There is a further obscenity taking place - which is the British companies who are also vying for the place of the most generous, when it comes to dishing out donations to the tsunami relief effort. For instance, BP pledged £3m, British Telecom £500,000 and Thames Water, which runs most of Jakarta's water system is pledging to ship purification units to Indonesia. Sea Containers, which owns the GNER train company here, but has huge interests in the region, told its employees that it was already donating to the funds locally and that therefore they could not organise their own donation boxes.

Besides the tax relief that these donations allow, what is this, other than an insurance policy to get their feet in the door when it comes to the billions which will be spent on contracts for the reconstruction of the devastated towns and infrastructure - thereby inflating the debt of these countries even more? Indeed much of the "aid" money is going to come straight back to the "donor countries" and into the pockets of big companies' shareholders! If the continuing instability in Iraq has not allowed British companies to get the poodle's share of reconstruction contracts which they felt were due to them, perhaps this huge catastrophe affecting south Asia will give them a second chance.

A disastrous system

The consequences of the tsunami of 26 December have undoubtedly touched the population of Britain and the rest of the western countries' peoples. All the more so because the waves struck resorts in the middle of the "winter" holiday and as a result killed a few thousand western tourists. Although the number of these fatalities is not yet known for sure, it will at some point be known. That is not the case for the vast number of victims from the region itself. Their death toll (between 150-180,000, or more) will never be known precisely.

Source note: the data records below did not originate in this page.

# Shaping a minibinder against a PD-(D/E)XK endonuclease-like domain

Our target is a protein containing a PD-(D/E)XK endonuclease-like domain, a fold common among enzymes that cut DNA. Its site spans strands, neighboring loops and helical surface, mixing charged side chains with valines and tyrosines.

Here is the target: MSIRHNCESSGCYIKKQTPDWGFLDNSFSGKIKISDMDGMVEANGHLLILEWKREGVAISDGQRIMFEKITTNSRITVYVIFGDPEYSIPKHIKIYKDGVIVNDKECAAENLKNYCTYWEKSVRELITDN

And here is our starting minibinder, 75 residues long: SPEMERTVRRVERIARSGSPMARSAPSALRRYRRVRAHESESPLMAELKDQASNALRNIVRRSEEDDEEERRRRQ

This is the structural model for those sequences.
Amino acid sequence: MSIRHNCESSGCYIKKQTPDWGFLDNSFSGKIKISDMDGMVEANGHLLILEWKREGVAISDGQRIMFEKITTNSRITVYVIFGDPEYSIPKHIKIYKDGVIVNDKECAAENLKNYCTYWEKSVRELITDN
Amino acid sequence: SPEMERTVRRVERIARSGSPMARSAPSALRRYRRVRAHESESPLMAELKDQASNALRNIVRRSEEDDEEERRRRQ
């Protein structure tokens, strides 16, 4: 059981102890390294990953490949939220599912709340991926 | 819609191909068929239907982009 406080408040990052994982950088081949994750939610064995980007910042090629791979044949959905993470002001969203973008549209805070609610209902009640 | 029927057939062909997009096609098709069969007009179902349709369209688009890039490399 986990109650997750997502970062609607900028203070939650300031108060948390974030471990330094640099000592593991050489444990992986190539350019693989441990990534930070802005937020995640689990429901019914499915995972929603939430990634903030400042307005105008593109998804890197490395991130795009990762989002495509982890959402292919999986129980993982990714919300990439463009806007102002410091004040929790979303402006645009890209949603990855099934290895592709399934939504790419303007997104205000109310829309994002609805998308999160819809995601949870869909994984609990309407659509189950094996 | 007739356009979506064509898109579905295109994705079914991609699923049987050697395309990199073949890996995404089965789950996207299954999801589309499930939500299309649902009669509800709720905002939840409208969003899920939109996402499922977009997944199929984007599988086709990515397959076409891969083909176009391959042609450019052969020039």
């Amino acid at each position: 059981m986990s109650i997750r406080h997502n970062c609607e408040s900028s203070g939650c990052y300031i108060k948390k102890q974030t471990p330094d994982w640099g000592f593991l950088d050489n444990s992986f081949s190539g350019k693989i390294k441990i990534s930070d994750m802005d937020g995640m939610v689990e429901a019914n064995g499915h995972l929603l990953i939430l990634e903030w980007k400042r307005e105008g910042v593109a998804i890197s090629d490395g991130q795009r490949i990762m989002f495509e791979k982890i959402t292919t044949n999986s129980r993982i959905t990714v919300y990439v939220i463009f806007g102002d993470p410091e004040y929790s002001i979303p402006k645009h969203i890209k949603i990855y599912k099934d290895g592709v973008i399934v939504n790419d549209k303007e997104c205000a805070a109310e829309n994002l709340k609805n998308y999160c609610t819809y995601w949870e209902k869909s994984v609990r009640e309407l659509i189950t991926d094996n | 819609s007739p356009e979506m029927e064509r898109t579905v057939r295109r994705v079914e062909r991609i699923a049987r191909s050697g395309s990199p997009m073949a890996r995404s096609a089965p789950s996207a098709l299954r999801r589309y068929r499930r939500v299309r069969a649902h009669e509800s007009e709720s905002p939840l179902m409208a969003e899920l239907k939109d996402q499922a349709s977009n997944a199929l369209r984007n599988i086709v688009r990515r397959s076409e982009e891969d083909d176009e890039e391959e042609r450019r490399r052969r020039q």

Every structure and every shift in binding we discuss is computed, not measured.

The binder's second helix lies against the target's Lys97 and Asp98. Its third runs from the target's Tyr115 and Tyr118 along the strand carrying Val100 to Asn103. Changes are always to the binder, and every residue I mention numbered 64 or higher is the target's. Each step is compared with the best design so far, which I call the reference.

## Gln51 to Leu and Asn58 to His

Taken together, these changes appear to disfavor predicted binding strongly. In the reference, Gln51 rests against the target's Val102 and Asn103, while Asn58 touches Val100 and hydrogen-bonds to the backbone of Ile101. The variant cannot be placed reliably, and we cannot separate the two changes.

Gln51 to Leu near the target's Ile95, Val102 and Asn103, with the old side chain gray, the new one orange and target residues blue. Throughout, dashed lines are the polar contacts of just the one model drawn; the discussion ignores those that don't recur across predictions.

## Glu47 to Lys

If this disaster only exposed in front of tourists and aspiring tourists the dire poverty which is shielded from their eyes when they go on their sun-drenched expensive holidays in Phuket or elsewhere in the Third World, that would at least be something. But there has obviously been a lot more. It has indeed revealed the majority of ordinary people's capacity for "compassion", generosity and solidarity.

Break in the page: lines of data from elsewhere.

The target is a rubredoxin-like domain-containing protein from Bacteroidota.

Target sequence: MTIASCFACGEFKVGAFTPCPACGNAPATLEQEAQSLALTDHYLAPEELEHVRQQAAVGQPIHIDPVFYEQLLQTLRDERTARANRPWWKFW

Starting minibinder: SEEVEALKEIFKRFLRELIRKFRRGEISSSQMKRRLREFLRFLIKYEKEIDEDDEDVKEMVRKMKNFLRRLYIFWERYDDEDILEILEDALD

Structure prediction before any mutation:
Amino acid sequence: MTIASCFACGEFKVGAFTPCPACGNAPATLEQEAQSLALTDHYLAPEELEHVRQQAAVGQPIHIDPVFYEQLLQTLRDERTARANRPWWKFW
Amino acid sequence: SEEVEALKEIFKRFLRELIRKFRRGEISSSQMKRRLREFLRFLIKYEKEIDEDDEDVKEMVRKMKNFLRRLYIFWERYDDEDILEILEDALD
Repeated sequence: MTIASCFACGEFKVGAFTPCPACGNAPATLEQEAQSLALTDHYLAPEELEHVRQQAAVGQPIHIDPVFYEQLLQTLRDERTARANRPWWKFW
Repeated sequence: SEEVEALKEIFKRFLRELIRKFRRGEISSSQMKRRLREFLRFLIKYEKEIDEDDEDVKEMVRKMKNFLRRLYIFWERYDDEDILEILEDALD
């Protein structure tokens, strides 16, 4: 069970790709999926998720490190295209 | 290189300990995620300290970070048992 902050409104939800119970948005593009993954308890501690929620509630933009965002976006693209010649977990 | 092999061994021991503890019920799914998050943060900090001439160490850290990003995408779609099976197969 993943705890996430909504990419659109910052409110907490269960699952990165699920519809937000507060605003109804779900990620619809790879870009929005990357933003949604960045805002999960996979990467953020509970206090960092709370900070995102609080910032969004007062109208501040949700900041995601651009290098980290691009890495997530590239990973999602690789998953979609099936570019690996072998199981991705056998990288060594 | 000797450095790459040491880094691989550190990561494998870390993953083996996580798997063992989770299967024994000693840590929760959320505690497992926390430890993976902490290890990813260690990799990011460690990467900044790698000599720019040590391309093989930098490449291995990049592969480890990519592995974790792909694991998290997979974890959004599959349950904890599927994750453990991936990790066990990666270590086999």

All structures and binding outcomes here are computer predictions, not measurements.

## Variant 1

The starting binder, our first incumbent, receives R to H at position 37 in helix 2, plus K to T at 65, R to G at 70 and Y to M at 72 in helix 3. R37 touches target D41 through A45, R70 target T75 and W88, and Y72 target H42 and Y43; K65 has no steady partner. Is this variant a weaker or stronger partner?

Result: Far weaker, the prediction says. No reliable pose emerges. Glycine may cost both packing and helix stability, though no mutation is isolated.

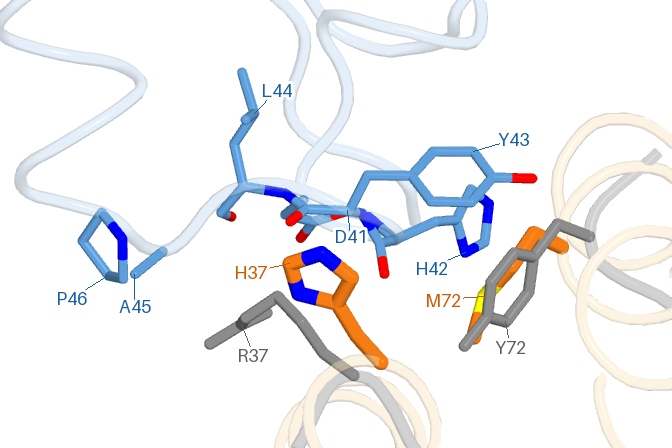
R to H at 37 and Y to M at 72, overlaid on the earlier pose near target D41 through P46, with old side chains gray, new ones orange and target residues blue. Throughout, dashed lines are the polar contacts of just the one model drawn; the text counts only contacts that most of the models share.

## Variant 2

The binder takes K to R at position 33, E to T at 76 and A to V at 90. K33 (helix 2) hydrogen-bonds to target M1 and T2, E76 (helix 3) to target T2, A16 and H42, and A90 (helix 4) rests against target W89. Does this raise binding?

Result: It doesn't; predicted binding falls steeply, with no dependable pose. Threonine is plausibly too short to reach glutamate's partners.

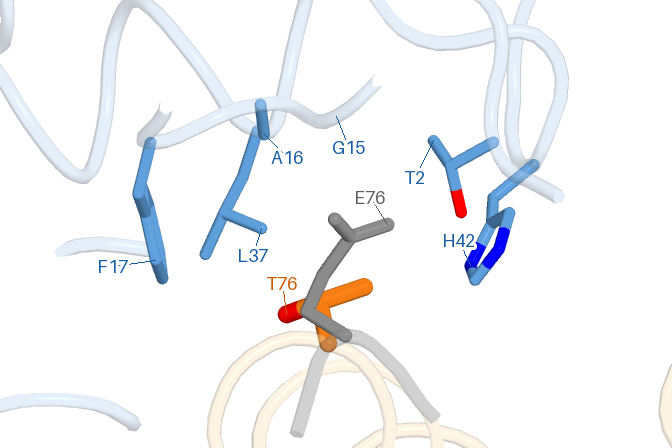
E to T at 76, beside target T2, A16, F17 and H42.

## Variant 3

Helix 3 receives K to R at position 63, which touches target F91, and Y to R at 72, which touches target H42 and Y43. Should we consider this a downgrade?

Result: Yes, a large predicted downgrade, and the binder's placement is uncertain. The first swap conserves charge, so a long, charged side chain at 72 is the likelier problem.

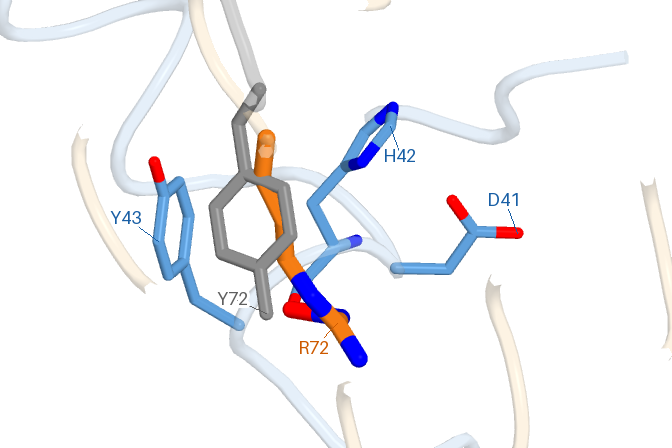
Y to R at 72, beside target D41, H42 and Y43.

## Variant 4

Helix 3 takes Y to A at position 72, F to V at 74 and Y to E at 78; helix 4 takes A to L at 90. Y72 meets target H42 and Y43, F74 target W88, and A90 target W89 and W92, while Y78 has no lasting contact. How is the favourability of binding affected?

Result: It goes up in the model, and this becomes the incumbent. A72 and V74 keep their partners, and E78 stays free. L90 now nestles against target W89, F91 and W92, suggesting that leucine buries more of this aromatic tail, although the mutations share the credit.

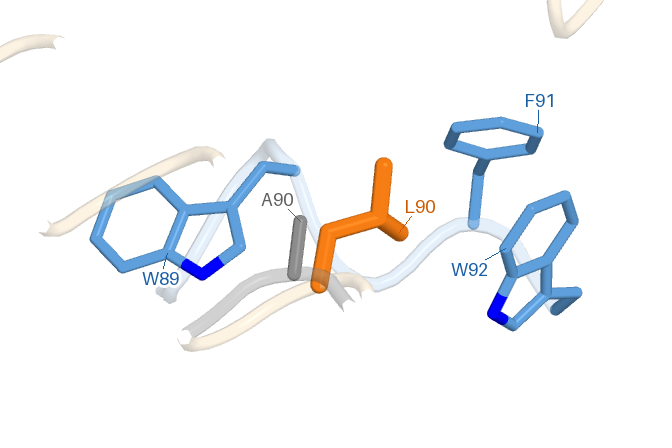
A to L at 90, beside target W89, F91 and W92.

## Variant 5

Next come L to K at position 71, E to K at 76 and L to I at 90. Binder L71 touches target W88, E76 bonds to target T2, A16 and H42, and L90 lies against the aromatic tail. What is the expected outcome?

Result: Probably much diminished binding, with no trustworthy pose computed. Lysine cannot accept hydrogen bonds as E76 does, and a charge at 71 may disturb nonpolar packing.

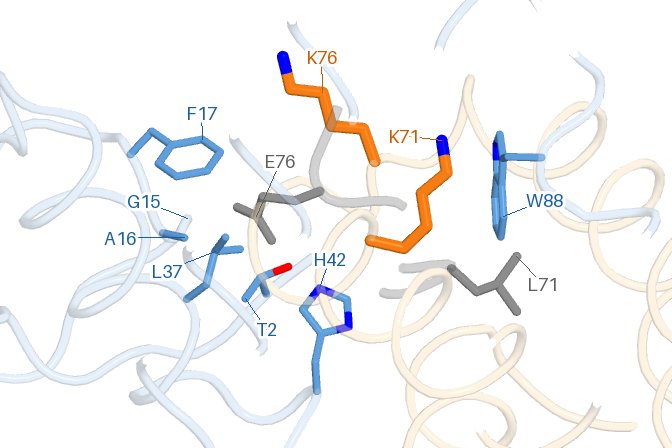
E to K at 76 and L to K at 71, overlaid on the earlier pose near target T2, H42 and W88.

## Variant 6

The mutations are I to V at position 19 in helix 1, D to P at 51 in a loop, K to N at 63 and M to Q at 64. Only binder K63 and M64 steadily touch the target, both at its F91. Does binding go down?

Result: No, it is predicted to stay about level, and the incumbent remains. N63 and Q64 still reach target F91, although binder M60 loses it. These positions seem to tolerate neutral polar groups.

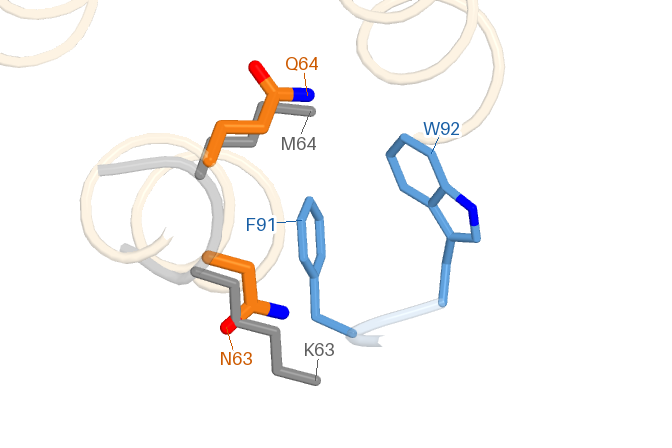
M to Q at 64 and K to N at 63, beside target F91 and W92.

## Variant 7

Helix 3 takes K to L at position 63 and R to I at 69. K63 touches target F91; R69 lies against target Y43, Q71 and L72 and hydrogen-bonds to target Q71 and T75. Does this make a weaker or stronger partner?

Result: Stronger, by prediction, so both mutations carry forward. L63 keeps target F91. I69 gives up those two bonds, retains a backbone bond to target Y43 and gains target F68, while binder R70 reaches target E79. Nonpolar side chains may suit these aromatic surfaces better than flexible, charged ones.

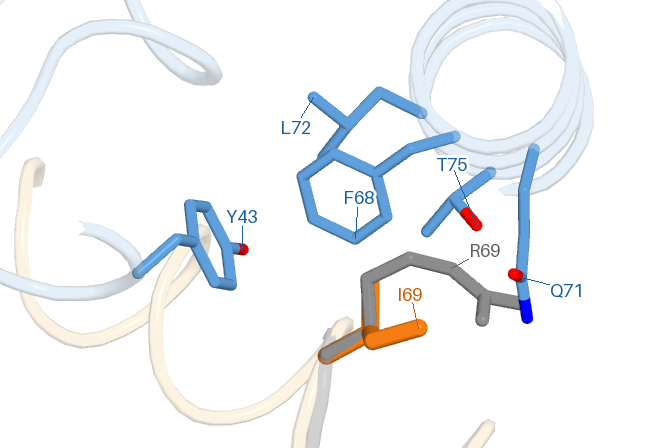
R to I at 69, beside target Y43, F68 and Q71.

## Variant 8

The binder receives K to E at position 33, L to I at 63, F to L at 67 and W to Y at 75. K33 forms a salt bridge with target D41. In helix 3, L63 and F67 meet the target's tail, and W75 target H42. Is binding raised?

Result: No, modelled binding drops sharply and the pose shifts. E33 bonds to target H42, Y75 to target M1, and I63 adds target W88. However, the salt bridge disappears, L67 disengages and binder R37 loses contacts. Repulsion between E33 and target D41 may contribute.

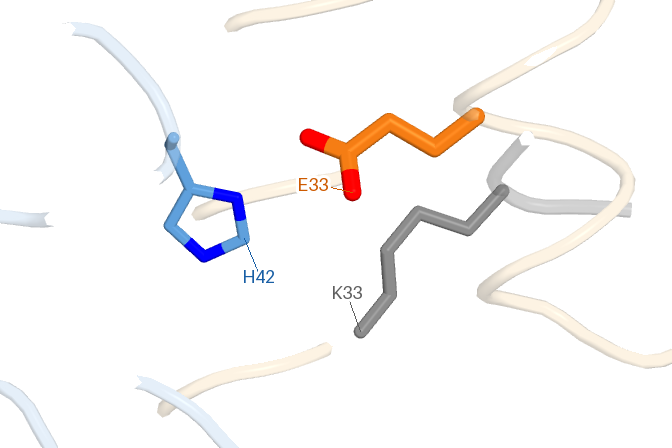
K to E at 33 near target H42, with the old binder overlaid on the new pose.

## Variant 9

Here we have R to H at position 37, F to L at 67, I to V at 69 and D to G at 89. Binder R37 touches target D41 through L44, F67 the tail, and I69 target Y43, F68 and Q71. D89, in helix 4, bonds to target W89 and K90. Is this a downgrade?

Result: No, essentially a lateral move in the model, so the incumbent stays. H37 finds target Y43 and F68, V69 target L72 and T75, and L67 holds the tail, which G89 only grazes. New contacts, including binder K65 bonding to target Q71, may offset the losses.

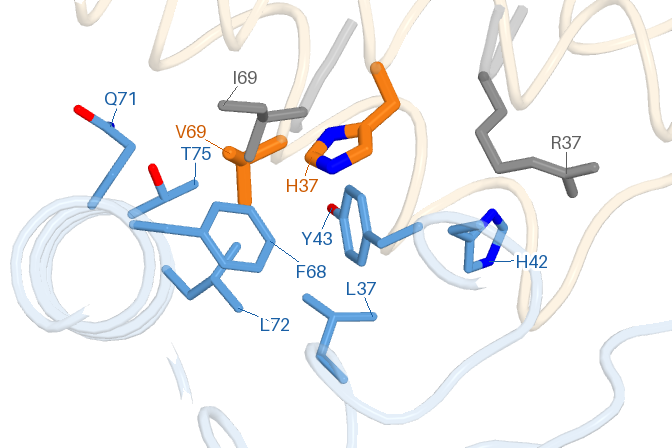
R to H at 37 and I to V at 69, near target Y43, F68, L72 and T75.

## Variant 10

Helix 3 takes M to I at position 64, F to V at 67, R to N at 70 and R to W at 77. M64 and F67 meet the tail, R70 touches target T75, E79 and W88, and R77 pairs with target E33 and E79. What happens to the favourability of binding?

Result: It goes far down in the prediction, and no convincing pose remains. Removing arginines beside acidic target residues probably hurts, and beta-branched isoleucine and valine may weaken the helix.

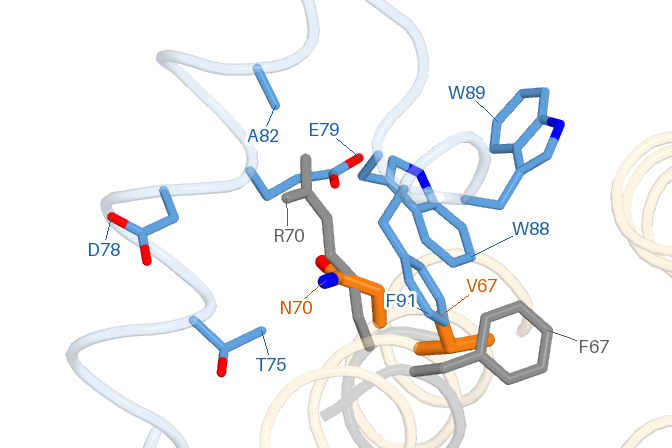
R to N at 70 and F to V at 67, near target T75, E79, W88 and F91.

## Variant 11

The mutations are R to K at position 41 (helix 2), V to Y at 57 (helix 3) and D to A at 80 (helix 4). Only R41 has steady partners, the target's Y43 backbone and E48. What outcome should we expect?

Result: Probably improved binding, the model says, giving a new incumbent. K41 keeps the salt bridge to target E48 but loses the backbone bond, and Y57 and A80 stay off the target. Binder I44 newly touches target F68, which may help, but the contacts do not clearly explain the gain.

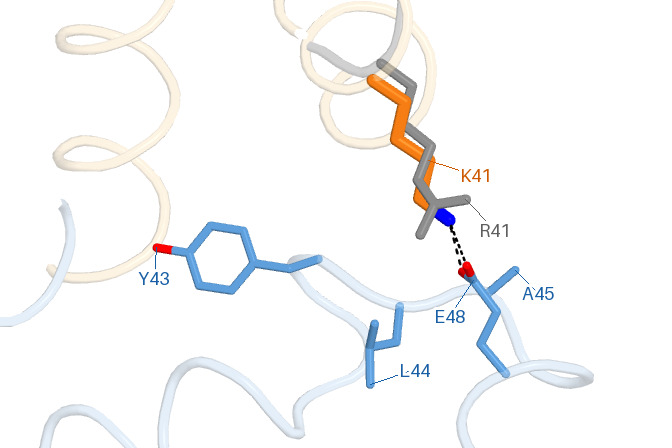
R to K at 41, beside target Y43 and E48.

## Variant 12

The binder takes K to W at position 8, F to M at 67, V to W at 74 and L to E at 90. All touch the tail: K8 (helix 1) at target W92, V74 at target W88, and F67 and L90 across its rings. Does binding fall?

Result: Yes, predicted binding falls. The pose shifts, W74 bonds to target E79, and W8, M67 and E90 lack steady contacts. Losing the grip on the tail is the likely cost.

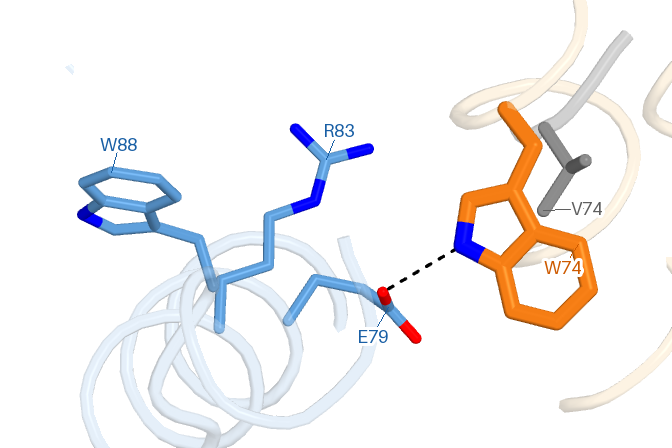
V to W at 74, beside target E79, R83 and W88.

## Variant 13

It is not necessary to be a communist to acknowledge that humanity is incapable of dealing with great catastrophes without uniting its forces in order to put every possible means at the disposal of those who are hit by such catastrophes.

But the world leaders and politicians, who constitute the so-called "international community", while evoking this universal spirit -as Brown did in Edinburgh when he spoke of how the tsunami has "bound us all together" - can only come up with the most derisory "solutions".

Two weeks after the wave struck, there are still tens of thousands who have not even received the most basic help. How many of the estimated 5 million survivors, homeless, deprived of clean water and food, vulnerable to every kind of contagious disease, are going to die in the days and weeks to come for lack of urgent basic help and medical attention?

And yet, what would it take on the part of the industrialised countries to provide, as a matter of urgency, the food and medicines, the doctors and nurses, the prefabs and water purification stations which may make the difference between life and death for many of them? To provide all this and to make sure that it gets to those who need it? The equipment is there in the rich countries, the skills, the goods, and so are means of transporting them to the other side of the world. What is lacking is the social solidarity required. This solidarity exists among the populations, but it comes up against a system in which everything , including the policy of all governments, is determined by the selfish interests of a rich capitalist minority.

Those who will die due to the world's failure to face up to its social responsibility will be victims of this social order - which has shown itself to be far more lethal than "the forces of nature".